> _What you are asked to do_
Only the pictures are to be omitted; every entry beneath should otherwise be duplicated exactly.

Saved data entries
#####

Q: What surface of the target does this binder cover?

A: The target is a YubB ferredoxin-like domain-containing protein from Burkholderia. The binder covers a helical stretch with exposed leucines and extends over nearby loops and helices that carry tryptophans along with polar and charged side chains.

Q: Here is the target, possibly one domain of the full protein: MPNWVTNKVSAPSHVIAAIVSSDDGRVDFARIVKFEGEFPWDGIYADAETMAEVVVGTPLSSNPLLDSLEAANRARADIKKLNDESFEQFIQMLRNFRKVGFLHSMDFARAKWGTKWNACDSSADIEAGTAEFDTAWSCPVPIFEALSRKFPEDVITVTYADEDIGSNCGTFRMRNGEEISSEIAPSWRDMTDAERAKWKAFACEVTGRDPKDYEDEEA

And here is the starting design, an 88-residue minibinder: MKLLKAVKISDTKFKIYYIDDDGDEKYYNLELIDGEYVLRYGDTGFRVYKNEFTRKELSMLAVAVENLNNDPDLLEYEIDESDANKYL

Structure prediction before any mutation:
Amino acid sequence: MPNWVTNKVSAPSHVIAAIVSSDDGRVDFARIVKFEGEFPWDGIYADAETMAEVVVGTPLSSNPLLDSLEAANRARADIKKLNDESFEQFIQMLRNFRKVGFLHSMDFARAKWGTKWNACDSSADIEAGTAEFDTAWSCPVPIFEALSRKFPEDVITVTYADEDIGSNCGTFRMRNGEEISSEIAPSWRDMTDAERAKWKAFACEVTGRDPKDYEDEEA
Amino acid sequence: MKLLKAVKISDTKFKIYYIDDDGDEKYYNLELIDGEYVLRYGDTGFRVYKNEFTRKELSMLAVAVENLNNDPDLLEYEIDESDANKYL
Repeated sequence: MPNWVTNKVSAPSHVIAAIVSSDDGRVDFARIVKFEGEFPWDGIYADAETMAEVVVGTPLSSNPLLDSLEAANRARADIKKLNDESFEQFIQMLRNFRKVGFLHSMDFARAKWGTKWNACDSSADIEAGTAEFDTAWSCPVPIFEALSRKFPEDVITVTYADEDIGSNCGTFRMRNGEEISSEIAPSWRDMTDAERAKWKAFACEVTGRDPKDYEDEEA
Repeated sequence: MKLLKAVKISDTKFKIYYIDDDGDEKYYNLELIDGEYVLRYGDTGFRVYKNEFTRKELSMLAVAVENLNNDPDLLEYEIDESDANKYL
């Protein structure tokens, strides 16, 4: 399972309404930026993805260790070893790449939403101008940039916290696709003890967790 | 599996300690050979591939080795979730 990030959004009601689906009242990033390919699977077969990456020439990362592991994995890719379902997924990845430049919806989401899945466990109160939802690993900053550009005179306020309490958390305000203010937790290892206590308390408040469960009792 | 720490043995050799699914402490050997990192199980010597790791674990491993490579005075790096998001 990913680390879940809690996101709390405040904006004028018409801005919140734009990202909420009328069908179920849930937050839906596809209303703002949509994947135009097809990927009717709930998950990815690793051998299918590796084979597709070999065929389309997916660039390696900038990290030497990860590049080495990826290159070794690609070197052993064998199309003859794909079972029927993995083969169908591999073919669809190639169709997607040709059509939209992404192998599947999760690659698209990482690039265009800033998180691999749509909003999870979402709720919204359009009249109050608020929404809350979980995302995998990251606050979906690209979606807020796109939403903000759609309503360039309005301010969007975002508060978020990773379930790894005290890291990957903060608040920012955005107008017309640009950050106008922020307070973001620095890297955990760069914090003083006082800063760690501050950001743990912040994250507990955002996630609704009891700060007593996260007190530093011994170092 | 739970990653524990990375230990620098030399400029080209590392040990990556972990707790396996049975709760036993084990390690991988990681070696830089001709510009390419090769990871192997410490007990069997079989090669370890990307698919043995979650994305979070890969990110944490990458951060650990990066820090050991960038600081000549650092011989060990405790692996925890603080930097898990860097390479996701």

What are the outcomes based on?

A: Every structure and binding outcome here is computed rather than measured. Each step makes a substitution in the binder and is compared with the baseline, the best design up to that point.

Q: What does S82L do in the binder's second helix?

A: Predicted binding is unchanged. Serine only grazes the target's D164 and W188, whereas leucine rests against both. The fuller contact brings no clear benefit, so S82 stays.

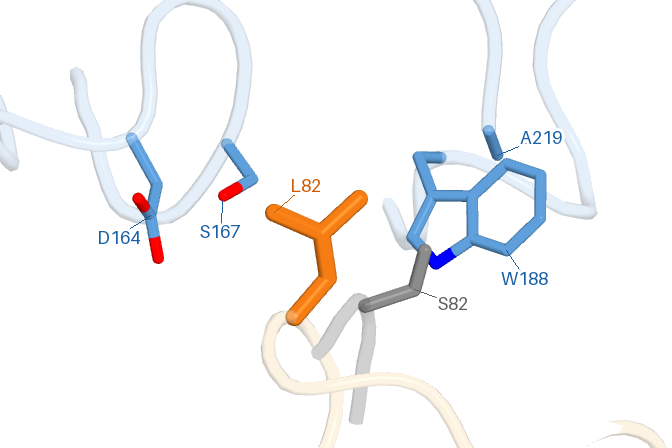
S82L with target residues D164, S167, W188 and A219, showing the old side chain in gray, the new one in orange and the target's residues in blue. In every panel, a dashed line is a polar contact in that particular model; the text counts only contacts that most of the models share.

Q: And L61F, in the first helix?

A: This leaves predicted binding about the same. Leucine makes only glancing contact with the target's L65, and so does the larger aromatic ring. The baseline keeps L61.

#####

> _Result of this task_
Q: What surface of the target does this binder cover?

A: The target is a YubB ferredoxin-like domain-containing protein from Burkholderia. The binder covers a helical stretch with exposed leucines and extends over nearby loops and helices that carry tryptophans along with polar and charged side chains.

Q: Here is the target, possibly one domain of the full protein: MPNWVTNKVSAPSHVIAAIVSSDDGRVDFARIVKFEGEFPWDGIYADAETMAEVVVGTPLSSNPLLDSLEAANRARADIKKLNDESFEQFIQMLRNFRKVGFLHSMDFARAKWGTKWNACDSSADIEAGTAEFDTAWSCPVPIFEALSRKFPEDVITVTYADEDIGSNCGTFRMRNGEEISSEIAPSWRDMTDAERAKWKAFACEVTGRDPKDYEDEEA

And here is the starting design, an 88-residue minibinder: MKLLKAVKISDTKFKIYYIDDDGDEKYYNLELIDGEYVLRYGDTGFRVYKNEFTRKELSMLAVAVENLNNDPDLLEYEIDESDANKYL

Structure prediction before any mutation:
Amino acid sequence: MPNWVTNKVSAPSHVIAAIVSSDDGRVDFARIVKFEGEFPWDGIYADAETMAEVVVGTPLSSNPLLDSLEAANRARADIKKLNDESFEQFIQMLRNFRKVGFLHSMDFARAKWGTKWNACDSSADIEAGTAEFDTAWSCPVPIFEALSRKFPEDVITVTYADEDIGSNCGTFRMRNGEEISSEIAPSWRDMTDAERAKWKAFACEVTGRDPKDYEDEEA
Amino acid sequence: MKLLKAVKISDTKFKIYYIDDDGDEKYYNLELIDGEYVLRYGDTGFRVYKNEFTRKELSMLAVAVENLNNDPDLLEYEIDESDANKYL
Repeated sequence: MPNWVTNKVSAPSHVIAAIVSSDDGRVDFARIVKFEGEFPWDGIYADAETMAEVVVGTPLSSNPLLDSLEAANRARADIKKLNDESFEQFIQMLRNFRKVGFLHSMDFARAKWGTKWNACDSSADIEAGTAEFDTAWSCPVPIFEALSRKFPEDVITVTYADEDIGSNCGTFRMRNGEEISSEIAPSWRDMTDAERAKWKAFACEVTGRDPKDYEDEEA
Repeated sequence: MKLLKAVKISDTKFKIYYIDDDGDEKYYNLELIDGEYVLRYGDTGFRVYKNEFTRKELSMLAVAVENLNNDPDLLEYEIDESDANKYL
């Protein structure tokens, strides 16, 4: 399972309404930026993805260790070893790449939403101008940039916290696709003890967790 | 599996300690050979591939080795979730 990030959004009601689906009242990033390919699977077969990456020439990362592991994995890719379902997924990845430049919806989401899945466990109160939802690993900053550009005179306020309490958390305000203010937790290892206590308390408040469960009792 | 720490043995050799699914402490050997990192199980010597790791674990491993490579005075790096998001 990913680390879940809690996101709390405040904006004028018409801005919140734009990202909420009328069908179920849930937050839906596809209303703002949509994947135009097809990927009717709930998950990815690793051998299918590796084979597709070999065929389309997916660039390696900038990290030497990860590049080495990826290159070794690609070197052993064998199309003859794909079972029927993995083969169908591999073919669809190639169709997607040709059509939209992404192998599947999760690659698209990482690039265009800033998180691999749509909003999870979402709720919204359009009249109050608020929404809350979980995302995998990251606050979906690209979606807020796109939403903000759609309503360039309005301010969007975002508060978020990773379930790894005290890291990957903060608040920012955005107008017309640009950050106008922020307070973001620095890297955990760069914090003083006082800063760690501050950001743990912040994250507990955002996630609704009891700060007593996260007190530093011994170092 | 739970990653524990990375230990620098030399400029080209590392040990990556972990707790396996049975709760036993084990390690991988990681070696830089001709510009390419090769990871192997410490007990069997079989090669370890990307698919043995979650994305979070890969990110944490990458951060650990990066820090050991960038600081000549650092011989060990405790692996925890603080930097898990860097390479996701």

What are the outcomes based on?

A: Every structure and binding outcome here is computed rather than measured. Each step makes a substitution in the binder and is compared with the baseline, the best design up to that point.

Q: What does S82L do in the binder's second helix?

A: Predicted binding is unchanged. Serine only grazes the target's D164 and W188, whereas leucine rests against both. The fuller contact brings no clear benefit, so S82 stays.

S82L with target residues D164, S167, W188 and A219, showing the old side chain in gray, the new one in orange and the target's residues in blue. In every panel, a dashed line is a polar contact in that particular model; the text counts only contacts that most of the models share.

Q: And L61F, in the first helix?

A: This leaves predicted binding about the same. Leucine makes only glancing contact with the target's L65, and so does the larger aromatic ring. The baseline keeps L61.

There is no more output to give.